3.1.3. Correlation among Air Pollutants and Other Meteorological Parameters

Correlation analysis is a useful tool to explore the sources/processes of air pollutants due to the analogous chemical features and potential co-emission source of the air materials [39,40]. The correlation coefficients between atmospheric pollutants and other meteorological parameters in Guiyang City are calculated and summarized in Table 1. A significant positive correlation (p < 0.01) was observed among all air pollutants. PM_2.5 was significantly correlated (R = 0.92, highest R value) with PM₁₀ during the study period, indicating the co-emission source or the influence of regional atmospheric conditions on PM [41], in line with the high ratios of PM_2.5/PM₁₀ (Figure 5). SO₂ and NO₂ were moderately correlated (R = 0.67), implying the common sources (e.g., fuels-burning) and transformation process (e.g., formation of secondary aerosol). Moreover, SO₂ and NO₂ were always positively correlated (significant or moderate) with PM_2.5 and PM₁₀, reflecting the potential gas-phase oxidation or aqueous reactions of SO₂ and NO₂, and the further-generated nitrate and sulfate (important influence factors on PM_2.5 and PM₁₀) [42,43]. The difference between the R values of NO₂ and PM₁₀, SO₂ and PM₁₀ can be explained by the higher contribution rate of NO₂ on secondary aerosol than that of SO₂ [10].

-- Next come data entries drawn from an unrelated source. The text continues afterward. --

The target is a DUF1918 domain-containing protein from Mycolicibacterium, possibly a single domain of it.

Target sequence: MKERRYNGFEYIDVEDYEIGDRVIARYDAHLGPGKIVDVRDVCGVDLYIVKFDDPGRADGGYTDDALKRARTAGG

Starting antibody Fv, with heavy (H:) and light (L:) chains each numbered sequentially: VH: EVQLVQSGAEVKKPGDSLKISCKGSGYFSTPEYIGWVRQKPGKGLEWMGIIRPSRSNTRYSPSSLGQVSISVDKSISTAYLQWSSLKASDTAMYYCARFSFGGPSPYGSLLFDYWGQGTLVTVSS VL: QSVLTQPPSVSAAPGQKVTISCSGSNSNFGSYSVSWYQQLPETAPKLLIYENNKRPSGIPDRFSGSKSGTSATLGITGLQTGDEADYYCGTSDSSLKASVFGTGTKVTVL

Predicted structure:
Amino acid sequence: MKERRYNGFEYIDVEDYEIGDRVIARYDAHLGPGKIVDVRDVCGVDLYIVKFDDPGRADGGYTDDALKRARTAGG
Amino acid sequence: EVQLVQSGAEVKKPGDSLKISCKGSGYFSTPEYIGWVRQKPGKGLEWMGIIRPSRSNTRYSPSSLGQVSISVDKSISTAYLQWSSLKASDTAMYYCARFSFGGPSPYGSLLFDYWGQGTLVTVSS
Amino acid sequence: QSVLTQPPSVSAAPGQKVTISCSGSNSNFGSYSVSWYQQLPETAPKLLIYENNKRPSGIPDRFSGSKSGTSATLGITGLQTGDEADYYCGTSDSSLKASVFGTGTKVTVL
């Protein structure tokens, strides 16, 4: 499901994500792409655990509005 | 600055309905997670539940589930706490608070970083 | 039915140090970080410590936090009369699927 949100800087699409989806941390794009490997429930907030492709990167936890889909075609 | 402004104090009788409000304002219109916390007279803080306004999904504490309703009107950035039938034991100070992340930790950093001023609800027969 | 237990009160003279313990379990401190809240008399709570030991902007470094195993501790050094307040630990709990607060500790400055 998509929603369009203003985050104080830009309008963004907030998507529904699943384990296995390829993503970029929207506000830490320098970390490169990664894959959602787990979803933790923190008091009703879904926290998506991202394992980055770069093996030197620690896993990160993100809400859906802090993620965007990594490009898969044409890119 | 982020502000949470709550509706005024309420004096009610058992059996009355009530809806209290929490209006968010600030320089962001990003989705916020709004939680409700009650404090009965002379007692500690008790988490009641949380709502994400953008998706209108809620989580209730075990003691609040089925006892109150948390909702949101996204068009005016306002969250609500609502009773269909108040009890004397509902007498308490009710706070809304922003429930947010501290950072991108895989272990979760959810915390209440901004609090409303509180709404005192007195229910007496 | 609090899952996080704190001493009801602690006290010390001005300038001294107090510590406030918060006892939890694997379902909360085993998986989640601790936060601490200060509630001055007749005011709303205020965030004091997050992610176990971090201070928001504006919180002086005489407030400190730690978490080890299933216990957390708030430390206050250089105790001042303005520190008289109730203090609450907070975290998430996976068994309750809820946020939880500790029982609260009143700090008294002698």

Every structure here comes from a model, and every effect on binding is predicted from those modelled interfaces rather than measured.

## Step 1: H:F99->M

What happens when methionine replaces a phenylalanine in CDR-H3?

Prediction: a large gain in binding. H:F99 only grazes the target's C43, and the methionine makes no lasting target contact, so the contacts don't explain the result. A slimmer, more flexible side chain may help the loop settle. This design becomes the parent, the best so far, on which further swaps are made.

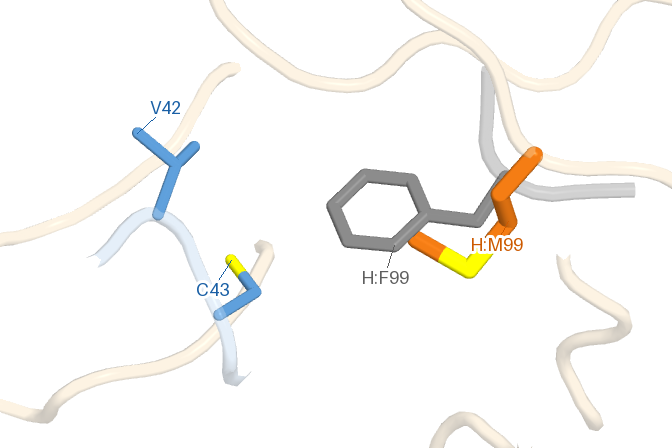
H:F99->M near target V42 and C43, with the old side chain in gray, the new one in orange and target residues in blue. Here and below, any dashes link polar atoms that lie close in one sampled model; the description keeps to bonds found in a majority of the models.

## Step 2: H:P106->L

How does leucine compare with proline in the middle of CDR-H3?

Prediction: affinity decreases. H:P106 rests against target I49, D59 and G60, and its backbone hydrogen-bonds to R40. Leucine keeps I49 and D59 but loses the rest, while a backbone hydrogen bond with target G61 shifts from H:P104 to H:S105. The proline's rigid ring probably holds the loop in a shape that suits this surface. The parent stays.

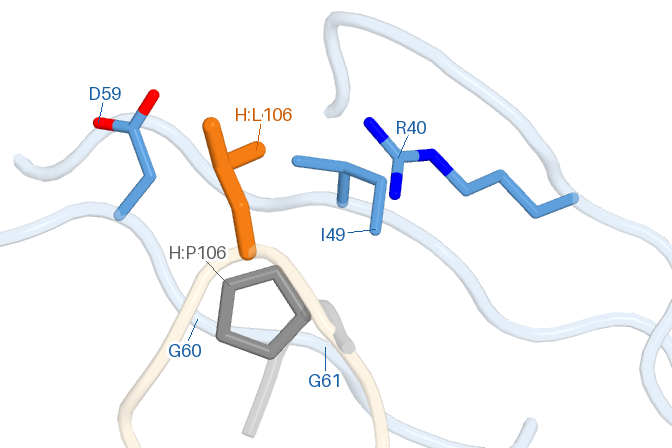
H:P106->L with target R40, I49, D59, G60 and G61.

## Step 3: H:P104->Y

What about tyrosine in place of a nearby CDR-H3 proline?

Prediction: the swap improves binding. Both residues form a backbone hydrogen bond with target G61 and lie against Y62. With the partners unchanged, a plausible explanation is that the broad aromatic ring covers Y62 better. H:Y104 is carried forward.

In addition, all air pollutants were negatively correlated with rainfall amount (RA), air temperature (AT), wind speed (WS), and relative humidity (RH), reflecting the potential influence of meteorological parameters on air pollution (Table 1). Rainfall process can dilute and remove air pollutants [44], and further lead to the negative correlations between air pollutants and RA, which will be discussed in Section 3.3. As another water-associated meteorological parameter, RH was also negatively correlated to air pollutants which are similar to RA. This can be explained by the potential dissolution of air pollutants under high RH conditions. High RH could also accelerate the photochemical reaction and result in the transformation of air pollutants [34]. In contrast, the negative correlations were observed between air pollutants and AT. This is because of the increasing requirements of fossil fuel burning (mainly coal combustion) for heating and coal-fired power generation during the cool season (cool half-year), which leads to higher associated pollutant emissions, and vice versa during the warm season (warm half-year). Therefore, the air pollutant concentrations were negatively correlated with AT. The similar negative correlations between temperature and SO₂ and PM₁₀ were observed in other areas [45]. A previous study suggested that the long-lived pollutant (e.g., SO₂ and CO) concentrations were obviously impacted by wind, and further resulted in the regional diffusion/transport of pollutants [46]. The wind field study in Guiyang city also showed that both wind speed and direction conditions were conducive to the production of vertical atmospheric turbulence [47,48], which was beneficial to the diffusion of pollutants. The negative correlations between air pollutants and WS were therefore observed in this study.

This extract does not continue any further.